Retype every record exactly as it appears.
[LISTED RECORDS Boundary: Start]
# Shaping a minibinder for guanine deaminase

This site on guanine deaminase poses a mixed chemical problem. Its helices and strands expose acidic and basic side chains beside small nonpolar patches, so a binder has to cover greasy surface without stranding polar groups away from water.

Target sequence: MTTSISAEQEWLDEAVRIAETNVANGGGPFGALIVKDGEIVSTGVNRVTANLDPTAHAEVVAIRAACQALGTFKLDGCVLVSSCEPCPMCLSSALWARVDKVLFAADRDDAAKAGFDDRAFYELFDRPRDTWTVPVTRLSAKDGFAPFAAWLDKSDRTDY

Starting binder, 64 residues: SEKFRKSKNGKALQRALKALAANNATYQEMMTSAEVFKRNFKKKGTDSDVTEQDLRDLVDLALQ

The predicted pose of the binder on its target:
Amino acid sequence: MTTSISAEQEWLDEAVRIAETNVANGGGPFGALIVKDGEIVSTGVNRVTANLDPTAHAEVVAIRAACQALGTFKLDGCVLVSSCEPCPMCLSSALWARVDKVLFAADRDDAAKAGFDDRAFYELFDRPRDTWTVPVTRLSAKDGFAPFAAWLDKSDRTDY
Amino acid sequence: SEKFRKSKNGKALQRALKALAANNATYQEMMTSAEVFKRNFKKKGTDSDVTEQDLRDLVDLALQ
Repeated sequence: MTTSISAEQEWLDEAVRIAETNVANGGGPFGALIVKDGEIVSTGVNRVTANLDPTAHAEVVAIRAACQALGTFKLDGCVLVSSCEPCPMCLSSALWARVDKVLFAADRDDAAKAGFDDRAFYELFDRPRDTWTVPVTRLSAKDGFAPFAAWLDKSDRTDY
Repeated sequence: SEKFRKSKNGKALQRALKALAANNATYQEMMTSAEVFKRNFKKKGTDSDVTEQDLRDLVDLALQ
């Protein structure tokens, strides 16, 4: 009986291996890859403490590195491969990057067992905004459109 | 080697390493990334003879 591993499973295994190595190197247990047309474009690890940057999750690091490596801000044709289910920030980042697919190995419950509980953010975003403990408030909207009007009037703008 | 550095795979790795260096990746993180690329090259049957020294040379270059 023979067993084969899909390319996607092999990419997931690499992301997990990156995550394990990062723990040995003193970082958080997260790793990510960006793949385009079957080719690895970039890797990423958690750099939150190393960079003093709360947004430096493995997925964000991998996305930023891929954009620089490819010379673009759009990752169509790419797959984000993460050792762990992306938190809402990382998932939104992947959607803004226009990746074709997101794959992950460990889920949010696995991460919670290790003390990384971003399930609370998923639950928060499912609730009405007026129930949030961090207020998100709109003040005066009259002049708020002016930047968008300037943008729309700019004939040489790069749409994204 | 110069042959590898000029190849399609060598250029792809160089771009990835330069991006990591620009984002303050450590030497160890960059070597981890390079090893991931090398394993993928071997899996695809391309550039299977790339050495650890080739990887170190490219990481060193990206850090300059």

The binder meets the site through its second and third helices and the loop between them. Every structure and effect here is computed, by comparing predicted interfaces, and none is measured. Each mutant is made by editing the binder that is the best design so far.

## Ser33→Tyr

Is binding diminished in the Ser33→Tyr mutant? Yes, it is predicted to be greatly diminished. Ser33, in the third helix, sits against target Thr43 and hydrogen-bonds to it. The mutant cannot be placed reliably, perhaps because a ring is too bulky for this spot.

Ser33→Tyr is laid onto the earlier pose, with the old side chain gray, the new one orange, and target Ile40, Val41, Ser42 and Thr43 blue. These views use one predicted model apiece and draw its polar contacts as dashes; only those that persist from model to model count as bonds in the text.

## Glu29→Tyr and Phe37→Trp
[LISTED RECORDS Boundary: End]
### ANSWER TO THE PROBLEM
# Shaping a minibinder for guanine deaminase

This site on guanine deaminase poses a mixed chemical problem. Its helices and strands expose acidic and basic side chains beside small nonpolar patches, so a binder has to cover greasy surface without stranding polar groups away from water.

Target sequence: MTTSISAEQEWLDEAVRIAETNVANGGGPFGALIVKDGEIVSTGVNRVTANLDPTAHAEVVAIRAACQALGTFKLDGCVLVSSCEPCPMCLSSALWARVDKVLFAADRDDAAKAGFDDRAFYELFDRPRDTWTVPVTRLSAKDGFAPFAAWLDKSDRTDY

Starting binder, 64 residues: SEKFRKSKNGKALQRALKALAANNATYQEMMTSAEVFKRNFKKKGTDSDVTEQDLRDLVDLALQ

The predicted pose of the binder on its target:
Amino acid sequence: MTTSISAEQEWLDEAVRIAETNVANGGGPFGALIVKDGEIVSTGVNRVTANLDPTAHAEVVAIRAACQALGTFKLDGCVLVSSCEPCPMCLSSALWARVDKVLFAADRDDAAKAGFDDRAFYELFDRPRDTWTVPVTRLSAKDGFAPFAAWLDKSDRTDY
Amino acid sequence: SEKFRKSKNGKALQRALKALAANNATYQEMMTSAEVFKRNFKKKGTDSDVTEQDLRDLVDLALQ
Repeated sequence: MTTSISAEQEWLDEAVRIAETNVANGGGPFGALIVKDGEIVSTGVNRVTANLDPTAHAEVVAIRAACQALGTFKLDGCVLVSSCEPCPMCLSSALWARVDKVLFAADRDDAAKAGFDDRAFYELFDRPRDTWTVPVTRLSAKDGFAPFAAWLDKSDRTDY
Repeated sequence: SEKFRKSKNGKALQRALKALAANNATYQEMMTSAEVFKRNFKKKGTDSDVTEQDLRDLVDLALQ
């Protein structure tokens, strides 16, 4: 009986291996890859403490590195491969990057067992905004459109 | 080697390493990334003879 591993499973295994190595190197247990047309474009690890940057999750690091490596801000044709289910920030980042697919190995419950509980953010975003403990408030909207009007009037703008 | 550095795979790795260096990746993180690329090259049957020294040379270059 023979067993084969899909390319996607092999990419997931690499992301997990990156995550394990990062723990040995003193970082958080997260790793990510960006793949385009079957080719690895970039890797990423958690750099939150190393960079003093709360947004430096493995997925964000991998996305930023891929954009620089490819010379673009759009990752169509790419797959984000993460050792762990992306938190809402990382998932939104992947959607803004226009990746074709997101794959992950460990889920949010696995991460919670290790003390990384971003399930609370998923639950928060499912609730009405007026129930949030961090207020998100709109003040005066009259002049708020002016930047968008300037943008729309700019004939040489790069749409994204 | 110069042959590898000029190849399609060598250029792809160089771009990835330069991006990591620009984002303050450590030497160890960059070597981890390079090893991931090398394993993928071997899996695809391309550039299977790339050495650890080739990887170190490219990481060193990206850090300059």

The binder meets the site through its second and third helices and the loop between them. Every structure and effect here is computed, by comparing predicted interfaces, and none is measured. Each mutant is made by editing the binder that is the best design so far.

## Ser33→Tyr

Is binding diminished in the Ser33→Tyr mutant? Yes, it is predicted to be greatly diminished. Ser33, in the third helix, sits against target Thr43 and hydrogen-bonds to it. The mutant cannot be placed reliably, perhaps because a ring is too bulky for this spot.

Ser33→Tyr is laid onto the earlier pose, with the old side chain gray, the new one orange, and target Ile40, Val41, Ser42 and Thr43 blue. These views use one predicted model apiece and draw its polar contacts as dashes; only those that persist from model to model count as bonds in the text.

## Glu29→Tyr and Phe37→Trp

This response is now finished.